PROBLEM TO SOLVE: Before copying, remove every picture, and then repeat all entries below precisely as written.

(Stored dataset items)
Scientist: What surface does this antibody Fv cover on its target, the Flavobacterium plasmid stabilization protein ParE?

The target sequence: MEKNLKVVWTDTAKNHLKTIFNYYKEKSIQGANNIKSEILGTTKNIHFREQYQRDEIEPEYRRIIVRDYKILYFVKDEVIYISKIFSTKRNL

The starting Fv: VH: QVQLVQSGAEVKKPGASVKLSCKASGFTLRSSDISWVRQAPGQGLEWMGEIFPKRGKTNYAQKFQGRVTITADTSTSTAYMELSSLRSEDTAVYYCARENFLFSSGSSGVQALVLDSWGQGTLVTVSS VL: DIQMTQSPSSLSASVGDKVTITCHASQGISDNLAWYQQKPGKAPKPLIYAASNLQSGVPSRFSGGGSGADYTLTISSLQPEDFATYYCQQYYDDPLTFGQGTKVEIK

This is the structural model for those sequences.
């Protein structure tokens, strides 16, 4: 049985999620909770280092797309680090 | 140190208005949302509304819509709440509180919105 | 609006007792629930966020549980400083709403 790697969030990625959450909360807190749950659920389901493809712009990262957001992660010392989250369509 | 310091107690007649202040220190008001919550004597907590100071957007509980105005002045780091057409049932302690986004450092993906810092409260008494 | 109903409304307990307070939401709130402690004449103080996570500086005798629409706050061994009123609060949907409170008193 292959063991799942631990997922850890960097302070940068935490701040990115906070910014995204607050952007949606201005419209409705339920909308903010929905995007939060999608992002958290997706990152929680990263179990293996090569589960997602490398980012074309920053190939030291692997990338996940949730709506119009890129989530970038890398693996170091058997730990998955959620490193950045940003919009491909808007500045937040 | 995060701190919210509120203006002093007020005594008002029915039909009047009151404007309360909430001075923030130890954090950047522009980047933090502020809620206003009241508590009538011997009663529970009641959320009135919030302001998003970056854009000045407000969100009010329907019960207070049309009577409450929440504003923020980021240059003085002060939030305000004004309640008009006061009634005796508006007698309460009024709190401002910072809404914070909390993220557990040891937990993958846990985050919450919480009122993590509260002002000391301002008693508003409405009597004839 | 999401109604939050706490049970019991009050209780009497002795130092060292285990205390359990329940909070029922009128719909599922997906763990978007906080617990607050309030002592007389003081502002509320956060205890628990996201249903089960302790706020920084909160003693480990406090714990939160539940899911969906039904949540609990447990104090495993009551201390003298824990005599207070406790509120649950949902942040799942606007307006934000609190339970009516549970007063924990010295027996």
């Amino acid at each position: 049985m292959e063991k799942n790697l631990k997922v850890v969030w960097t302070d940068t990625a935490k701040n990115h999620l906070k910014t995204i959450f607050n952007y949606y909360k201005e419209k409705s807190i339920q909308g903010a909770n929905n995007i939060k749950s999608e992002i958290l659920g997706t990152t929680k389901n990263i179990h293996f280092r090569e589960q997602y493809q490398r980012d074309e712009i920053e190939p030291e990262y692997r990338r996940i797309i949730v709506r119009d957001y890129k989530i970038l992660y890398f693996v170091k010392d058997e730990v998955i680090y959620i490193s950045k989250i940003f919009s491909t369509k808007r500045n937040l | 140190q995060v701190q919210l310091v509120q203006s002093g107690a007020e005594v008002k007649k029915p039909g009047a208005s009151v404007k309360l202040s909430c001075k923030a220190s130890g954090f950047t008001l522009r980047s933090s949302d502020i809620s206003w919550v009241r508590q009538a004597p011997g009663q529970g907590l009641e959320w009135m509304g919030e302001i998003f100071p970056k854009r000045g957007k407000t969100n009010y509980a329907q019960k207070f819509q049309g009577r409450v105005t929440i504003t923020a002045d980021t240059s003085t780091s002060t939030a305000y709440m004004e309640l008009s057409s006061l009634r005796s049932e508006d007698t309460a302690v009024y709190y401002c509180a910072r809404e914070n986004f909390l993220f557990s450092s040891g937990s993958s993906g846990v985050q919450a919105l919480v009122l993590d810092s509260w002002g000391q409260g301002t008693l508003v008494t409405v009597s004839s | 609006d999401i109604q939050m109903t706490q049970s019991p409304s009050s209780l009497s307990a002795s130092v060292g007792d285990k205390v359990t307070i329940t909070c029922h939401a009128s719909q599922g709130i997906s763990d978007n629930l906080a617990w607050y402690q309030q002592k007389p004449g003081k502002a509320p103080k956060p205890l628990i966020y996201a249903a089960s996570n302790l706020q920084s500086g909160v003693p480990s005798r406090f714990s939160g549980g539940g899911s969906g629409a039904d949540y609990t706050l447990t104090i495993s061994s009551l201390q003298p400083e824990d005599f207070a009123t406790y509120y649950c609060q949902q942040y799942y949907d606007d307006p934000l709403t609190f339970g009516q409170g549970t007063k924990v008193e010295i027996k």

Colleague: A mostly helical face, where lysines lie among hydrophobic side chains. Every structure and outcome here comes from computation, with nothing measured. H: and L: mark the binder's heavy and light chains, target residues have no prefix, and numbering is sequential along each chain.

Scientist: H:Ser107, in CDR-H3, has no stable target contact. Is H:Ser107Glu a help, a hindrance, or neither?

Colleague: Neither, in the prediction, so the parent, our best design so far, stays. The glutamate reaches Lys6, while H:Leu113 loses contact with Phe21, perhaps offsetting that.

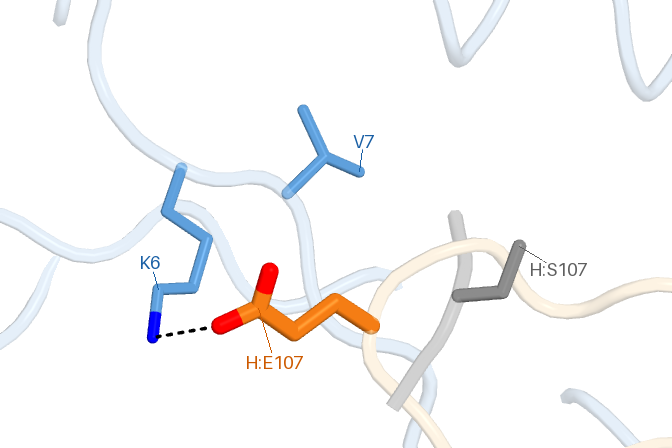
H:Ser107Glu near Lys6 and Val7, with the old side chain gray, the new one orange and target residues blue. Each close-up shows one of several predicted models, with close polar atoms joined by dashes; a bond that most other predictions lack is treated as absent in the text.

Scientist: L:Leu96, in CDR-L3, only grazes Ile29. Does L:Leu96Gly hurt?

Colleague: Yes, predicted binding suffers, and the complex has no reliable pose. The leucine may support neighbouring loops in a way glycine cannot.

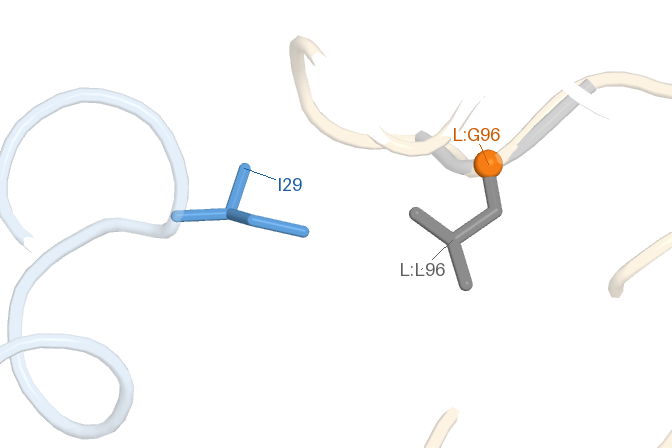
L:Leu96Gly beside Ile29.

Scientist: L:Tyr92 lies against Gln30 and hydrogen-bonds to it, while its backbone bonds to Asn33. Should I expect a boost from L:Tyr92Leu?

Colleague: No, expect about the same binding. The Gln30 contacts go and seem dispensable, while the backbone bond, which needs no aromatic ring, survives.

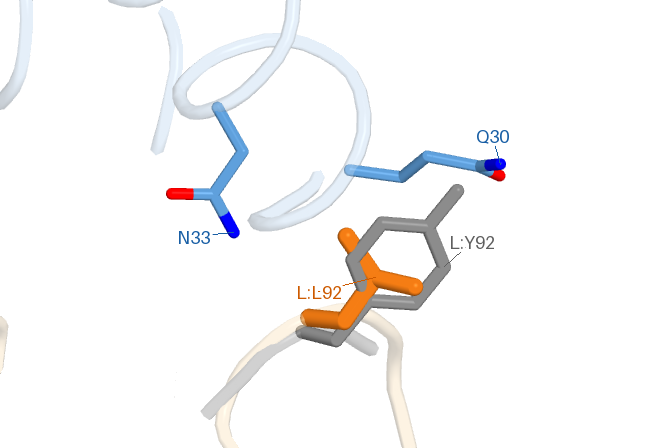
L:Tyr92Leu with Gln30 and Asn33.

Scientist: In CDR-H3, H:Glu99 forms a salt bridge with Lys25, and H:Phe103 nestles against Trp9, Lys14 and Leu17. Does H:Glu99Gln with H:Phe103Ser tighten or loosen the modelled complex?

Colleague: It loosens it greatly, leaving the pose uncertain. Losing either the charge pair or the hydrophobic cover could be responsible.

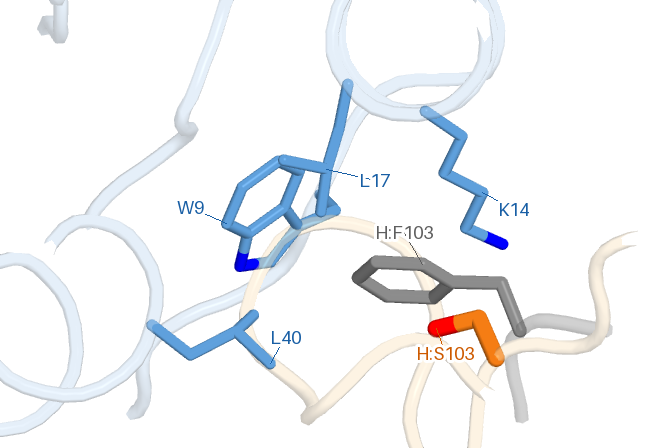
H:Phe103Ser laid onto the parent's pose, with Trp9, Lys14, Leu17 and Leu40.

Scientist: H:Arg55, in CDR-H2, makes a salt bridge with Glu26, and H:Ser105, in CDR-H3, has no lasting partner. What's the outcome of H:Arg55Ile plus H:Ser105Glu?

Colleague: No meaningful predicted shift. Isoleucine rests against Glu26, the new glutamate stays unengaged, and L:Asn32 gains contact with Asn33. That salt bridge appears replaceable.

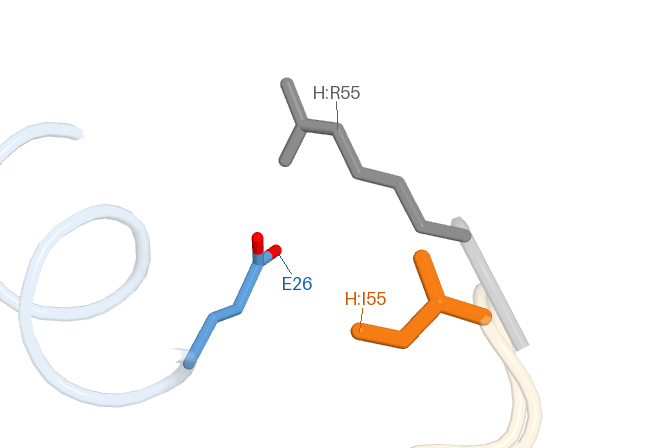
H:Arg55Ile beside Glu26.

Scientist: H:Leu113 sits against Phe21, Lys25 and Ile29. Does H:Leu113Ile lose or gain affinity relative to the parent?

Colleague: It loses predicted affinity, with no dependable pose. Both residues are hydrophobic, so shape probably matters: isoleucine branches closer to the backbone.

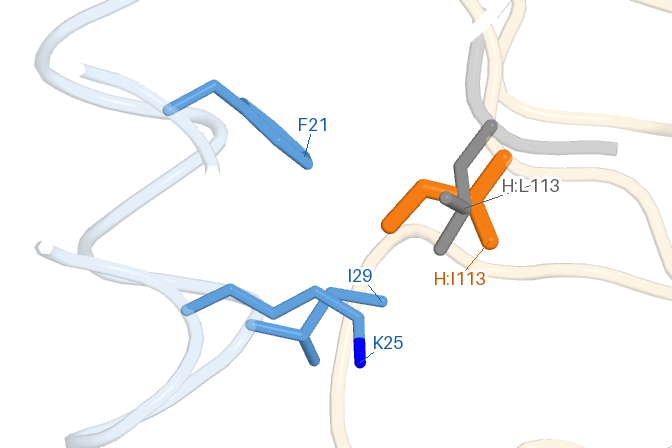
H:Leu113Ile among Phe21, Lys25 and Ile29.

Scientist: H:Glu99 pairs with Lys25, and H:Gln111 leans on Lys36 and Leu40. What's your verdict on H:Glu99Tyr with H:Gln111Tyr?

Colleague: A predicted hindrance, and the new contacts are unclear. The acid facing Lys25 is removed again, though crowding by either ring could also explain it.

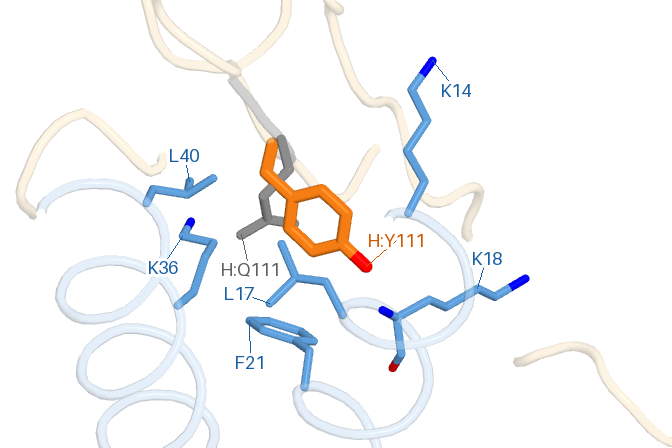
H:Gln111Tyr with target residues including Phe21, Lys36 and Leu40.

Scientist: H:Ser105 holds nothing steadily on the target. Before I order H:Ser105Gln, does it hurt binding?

WRITTEN ANSWER:
Scientist: What surface does this antibody Fv cover on its target, the Flavobacterium plasmid stabilization protein ParE?

The target sequence: MEKNLKVVWTDTAKNHLKTIFNYYKEKSIQGANNIKSEILGTTKNIHFREQYQRDEIEPEYRRIIVRDYKILYFVKDEVIYISKIFSTKRNL

The starting Fv: VH: QVQLVQSGAEVKKPGASVKLSCKASGFTLRSSDISWVRQAPGQGLEWMGEIFPKRGKTNYAQKFQGRVTITADTSTSTAYMELSSLRSEDTAVYYCARENFLFSSGSSGVQALVLDSWGQGTLVTVSS VL: DIQMTQSPSSLSASVGDKVTITCHASQGISDNLAWYQQKPGKAPKPLIYAASNLQSGVPSRFSGGGSGADYTLTISSLQPEDFATYYCQQYYDDPLTFGQGTKVEIK

This is the structural model for those sequences.
């Protein structure tokens, strides 16, 4: 049985999620909770280092797309680090 | 140190208005949302509304819509709440509180919105 | 609006007792629930966020549980400083709403 790697969030990625959450909360807190749950659920389901493809712009990262957001992660010392989250369509 | 310091107690007649202040220190008001919550004597907590100071957007509980105005002045780091057409049932302690986004450092993906810092409260008494 | 109903409304307990307070939401709130402690004449103080996570500086005798629409706050061994009123609060949907409170008193 292959063991799942631990997922850890960097302070940068935490701040990115906070910014995204607050952007949606201005419209409705339920909308903010929905995007939060999608992002958290997706990152929680990263179990293996090569589960997602490398980012074309920053190939030291692997990338996940949730709506119009890129989530970038890398693996170091058997730990998955959620490193950045940003919009491909808007500045937040 | 995060701190919210509120203006002093007020005594008002029915039909009047009151404007309360909430001075923030130890954090950047522009980047933090502020809620206003009241508590009538011997009663529970009641959320009135919030302001998003970056854009000045407000969100009010329907019960207070049309009577409450929440504003923020980021240059003085002060939030305000004004309640008009006061009634005796508006007698309460009024709190401002910072809404914070909390993220557990040891937990993958846990985050919450919480009122993590509260002002000391301002008693508003409405009597004839 | 999401109604939050706490049970019991009050209780009497002795130092060292285990205390359990329940909070029922009128719909599922997906763990978007906080617990607050309030002592007389003081502002509320956060205890628990996201249903089960302790706020920084909160003693480990406090714990939160539940899911969906039904949540609990447990104090495993009551201390003298824990005599207070406790509120649950949902942040799942606007307006934000609190339970009516549970007063924990010295027996």
């Amino acid at each position: 049985m292959e063991k799942n790697l631990k997922v850890v969030w960097t302070d940068t990625a935490k701040n990115h999620l906070k910014t995204i959450f607050n952007y949606y909360k201005e419209k409705s807190i339920q909308g903010a909770n929905n995007i939060k749950s999608e992002i958290l659920g997706t990152t929680k389901n990263i179990h293996f280092r090569e589960q997602y493809q490398r980012d074309e712009i920053e190939p030291e990262y692997r990338r996940i797309i949730v709506r119009d957001y890129k989530i970038l992660y890398f693996v170091k010392d058997e730990v998955i680090y959620i490193s950045k989250i940003f919009s491909t369509k808007r500045n937040l | 140190q995060v701190q919210l310091v509120q203006s002093g107690a007020e005594v008002k007649k029915p039909g009047a208005s009151v404007k309360l202040s909430c001075k923030a220190s130890g954090f950047t008001l522009r980047s933090s949302d502020i809620s206003w919550v009241r508590q009538a004597p011997g009663q529970g907590l009641e959320w009135m509304g919030e302001i998003f100071p970056k854009r000045g957007k407000t969100n009010y509980a329907q019960k207070f819509q049309g009577r409450v105005t929440i504003t923020a002045d980021t240059s003085t780091s002060t939030a305000y709440m004004e309640l008009s057409s006061l009634r005796s049932e508006d007698t309460a302690v009024y709190y401002c509180a910072r809404e914070n986004f909390l993220f557990s450092s040891g937990s993958s993906g846990v985050q919450a919105l919480v009122l993590d810092s509260w002002g000391q409260g301002t008693l508003v008494t409405v009597s004839s | 609006d999401i109604q939050m109903t706490q049970s019991p409304s009050s209780l009497s307990a002795s130092v060292g007792d285990k205390v359990t307070i329940t909070c029922h939401a009128s719909q599922g709130i997906s763990d978007n629930l906080a617990w607050y402690q309030q002592k007389p004449g003081k502002a509320p103080k956060p205890l628990i966020y996201a249903a089960s996570n302790l706020q920084s500086g909160v003693p480990s005798r406090f714990s939160g549980g539940g899911s969906g629409a039904d949540y609990t706050l447990t104090i495993s061994s009551l201390q003298p400083e824990d005599f207070a009123t406790y509120y649950c609060q949902q942040y799942y949907d606007d307006p934000l709403t609190f339970g009516q409170g549970t007063k924990v008193e010295i027996k």

Colleague: A mostly helical face, where lysines lie among hydrophobic side chains. Every structure and outcome here comes from computation, with nothing measured. H: and L: mark the binder's heavy and light chains, target residues have no prefix, and numbering is sequential along each chain.

Scientist: H:Ser107, in CDR-H3, has no stable target contact. Is H:Ser107Glu a help, a hindrance, or neither?

Colleague: Neither, in the prediction, so the parent, our best design so far, stays. The glutamate reaches Lys6, while H:Leu113 loses contact with Phe21, perhaps offsetting that.

H:Ser107Glu near Lys6 and Val7, with the old side chain gray, the new one orange and target residues blue. Each close-up shows one of several predicted models, with close polar atoms joined by dashes; a bond that most other predictions lack is treated as absent in the text.

Scientist: L:Leu96, in CDR-L3, only grazes Ile29. Does L:Leu96Gly hurt?

Colleague: Yes, predicted binding suffers, and the complex has no reliable pose. The leucine may support neighbouring loops in a way glycine cannot.

L:Leu96Gly beside Ile29.

Scientist: L:Tyr92 lies against Gln30 and hydrogen-bonds to it, while its backbone bonds to Asn33. Should I expect a boost from L:Tyr92Leu?

Colleague: No, expect about the same binding. The Gln30 contacts go and seem dispensable, while the backbone bond, which needs no aromatic ring, survives.

L:Tyr92Leu with Gln30 and Asn33.

Scientist: In CDR-H3, H:Glu99 forms a salt bridge with Lys25, and H:Phe103 nestles against Trp9, Lys14 and Leu17. Does H:Glu99Gln with H:Phe103Ser tighten or loosen the modelled complex?

Colleague: It loosens it greatly, leaving the pose uncertain. Losing either the charge pair or the hydrophobic cover could be responsible.

H:Phe103Ser laid onto the parent's pose, with Trp9, Lys14, Leu17 and Leu40.

Scientist: H:Arg55, in CDR-H2, makes a salt bridge with Glu26, and H:Ser105, in CDR-H3, has no lasting partner. What's the outcome of H:Arg55Ile plus H:Ser105Glu?

Colleague: No meaningful predicted shift. Isoleucine rests against Glu26, the new glutamate stays unengaged, and L:Asn32 gains contact with Asn33. That salt bridge appears replaceable.

H:Arg55Ile beside Glu26.

Scientist: H:Leu113 sits against Phe21, Lys25 and Ile29. Does H:Leu113Ile lose or gain affinity relative to the parent?

Colleague: It loses predicted affinity, with no dependable pose. Both residues are hydrophobic, so shape probably matters: isoleucine branches closer to the backbone.

H:Leu113Ile among Phe21, Lys25 and Ile29.

Scientist: H:Glu99 pairs with Lys25, and H:Gln111 leans on Lys36 and Leu40. What's your verdict on H:Glu99Tyr with H:Gln111Tyr?

Colleague: A predicted hindrance, and the new contacts are unclear. The acid facing Lys25 is removed again, though crowding by either ring could also explain it.

H:Gln111Tyr with target residues including Phe21, Lys36 and Leu40.

Scientist: H:Ser105 holds nothing steadily on the target. Before I order H:Ser105Gln, does it hurt binding?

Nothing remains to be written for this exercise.